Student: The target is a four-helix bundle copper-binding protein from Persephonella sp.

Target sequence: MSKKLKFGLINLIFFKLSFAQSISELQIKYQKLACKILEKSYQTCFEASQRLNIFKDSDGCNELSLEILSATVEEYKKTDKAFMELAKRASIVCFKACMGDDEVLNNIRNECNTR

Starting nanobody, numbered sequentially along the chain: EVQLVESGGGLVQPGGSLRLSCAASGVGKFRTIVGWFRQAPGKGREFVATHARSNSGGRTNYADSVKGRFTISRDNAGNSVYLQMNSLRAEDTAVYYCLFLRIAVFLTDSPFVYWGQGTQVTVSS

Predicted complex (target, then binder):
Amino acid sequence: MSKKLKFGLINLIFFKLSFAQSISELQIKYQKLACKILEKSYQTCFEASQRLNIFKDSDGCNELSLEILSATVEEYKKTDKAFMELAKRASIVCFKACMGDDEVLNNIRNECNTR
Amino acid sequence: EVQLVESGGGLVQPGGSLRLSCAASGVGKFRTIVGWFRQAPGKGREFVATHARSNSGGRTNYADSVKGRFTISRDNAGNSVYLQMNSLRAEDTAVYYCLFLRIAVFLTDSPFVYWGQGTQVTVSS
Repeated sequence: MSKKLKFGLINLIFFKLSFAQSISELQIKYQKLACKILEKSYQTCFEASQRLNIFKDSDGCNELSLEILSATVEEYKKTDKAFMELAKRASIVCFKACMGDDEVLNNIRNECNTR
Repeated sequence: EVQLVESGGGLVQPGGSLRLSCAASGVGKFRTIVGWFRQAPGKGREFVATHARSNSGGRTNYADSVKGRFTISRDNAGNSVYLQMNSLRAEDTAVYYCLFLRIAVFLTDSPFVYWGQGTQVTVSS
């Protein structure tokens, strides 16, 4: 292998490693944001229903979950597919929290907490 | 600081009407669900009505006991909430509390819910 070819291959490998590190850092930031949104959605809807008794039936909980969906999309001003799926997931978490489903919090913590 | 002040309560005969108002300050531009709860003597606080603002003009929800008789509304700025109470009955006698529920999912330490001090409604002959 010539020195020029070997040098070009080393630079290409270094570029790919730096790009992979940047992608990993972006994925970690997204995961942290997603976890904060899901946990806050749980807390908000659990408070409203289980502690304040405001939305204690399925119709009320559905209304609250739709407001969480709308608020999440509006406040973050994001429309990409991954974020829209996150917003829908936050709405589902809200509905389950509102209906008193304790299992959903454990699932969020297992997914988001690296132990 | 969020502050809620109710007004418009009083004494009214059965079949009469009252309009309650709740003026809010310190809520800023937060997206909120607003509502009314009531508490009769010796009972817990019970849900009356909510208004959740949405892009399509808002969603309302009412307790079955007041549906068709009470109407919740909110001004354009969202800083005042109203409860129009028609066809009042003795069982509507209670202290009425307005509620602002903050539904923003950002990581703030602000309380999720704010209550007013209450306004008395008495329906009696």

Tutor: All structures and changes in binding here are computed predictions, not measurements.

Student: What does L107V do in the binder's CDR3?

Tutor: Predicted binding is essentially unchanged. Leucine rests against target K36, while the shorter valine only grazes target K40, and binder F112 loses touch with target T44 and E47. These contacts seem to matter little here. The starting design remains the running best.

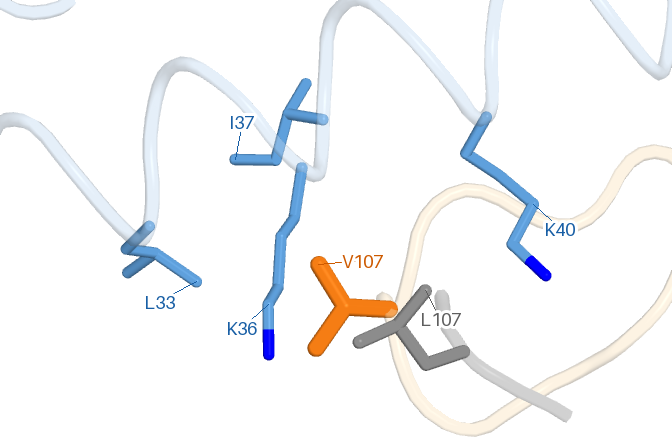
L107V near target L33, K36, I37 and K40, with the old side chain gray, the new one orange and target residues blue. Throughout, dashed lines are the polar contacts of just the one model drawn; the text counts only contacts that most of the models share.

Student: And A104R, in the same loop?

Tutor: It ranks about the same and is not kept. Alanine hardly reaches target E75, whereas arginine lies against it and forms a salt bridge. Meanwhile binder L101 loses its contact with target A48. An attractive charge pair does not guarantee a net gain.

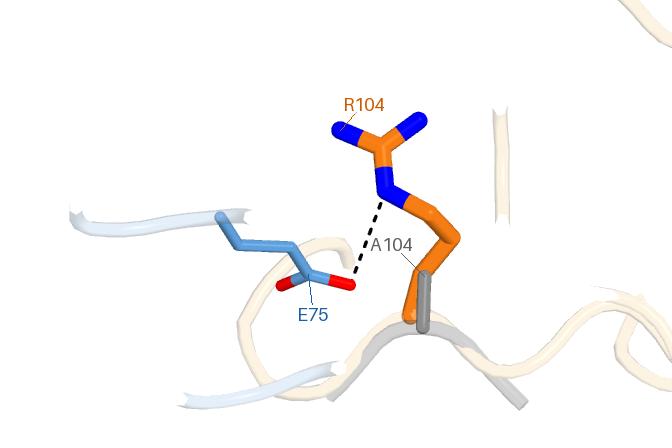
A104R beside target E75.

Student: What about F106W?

▬▬▬▬▬▬▬▬▬▬

What you are asked to do:
Given the records above, reproduce precisely and only the lines between the line holding "structure tokens, strides" and the line holding "Student: What does", inclusive.

Written response:
């Protein structure tokens, strides 16, 4: 292998490693944001229903979950597919929290907490 | 600081009407669900009505006991909430509390819910 070819291959490998590190850092930031949104959605809807008794039936909980969906999309001003799926997931978490489903919090913590 | 002040309560005969108002300050531009709860003597606080603002003009929800008789509304700025109470009955006698529920999912330490001090409604002959 010539020195020029070997040098070009080393630079290409270094570029790919730096790009992979940047992608990993972006994925970690997204995961942290997603976890904060899901946990806050749980807390908000659990408070409203289980502690304040405001939305204690399925119709009320559905209304609250739709407001969480709308608020999440509006406040973050994001429309990409991954974020829209996150917003829908936050709405589902809200509905389950509102209906008193304790299992959903454990699932969020297992997914988001690296132990 | 969020502050809620109710007004418009009083004494009214059965079949009469009252309009309650709740003026809010310190809520800023937060997206909120607003509502009314009531508490009769010796009972817990019970849900009356909510208004959740949405892009399509808002969603309302009412307790079955007041549906068709009470109407919740909110001004354009969202800083005042109203409860129009028609066809009042003795069982509507209670202290009425307005509620602002903050539904923003950002990581703030602000309380999720704010209550007013209450306004008395008495329906009696």

Tutor: All structures and changes in binding here are computed predictions, not measurements.

Student: What does L107V do in the binder's CDR3?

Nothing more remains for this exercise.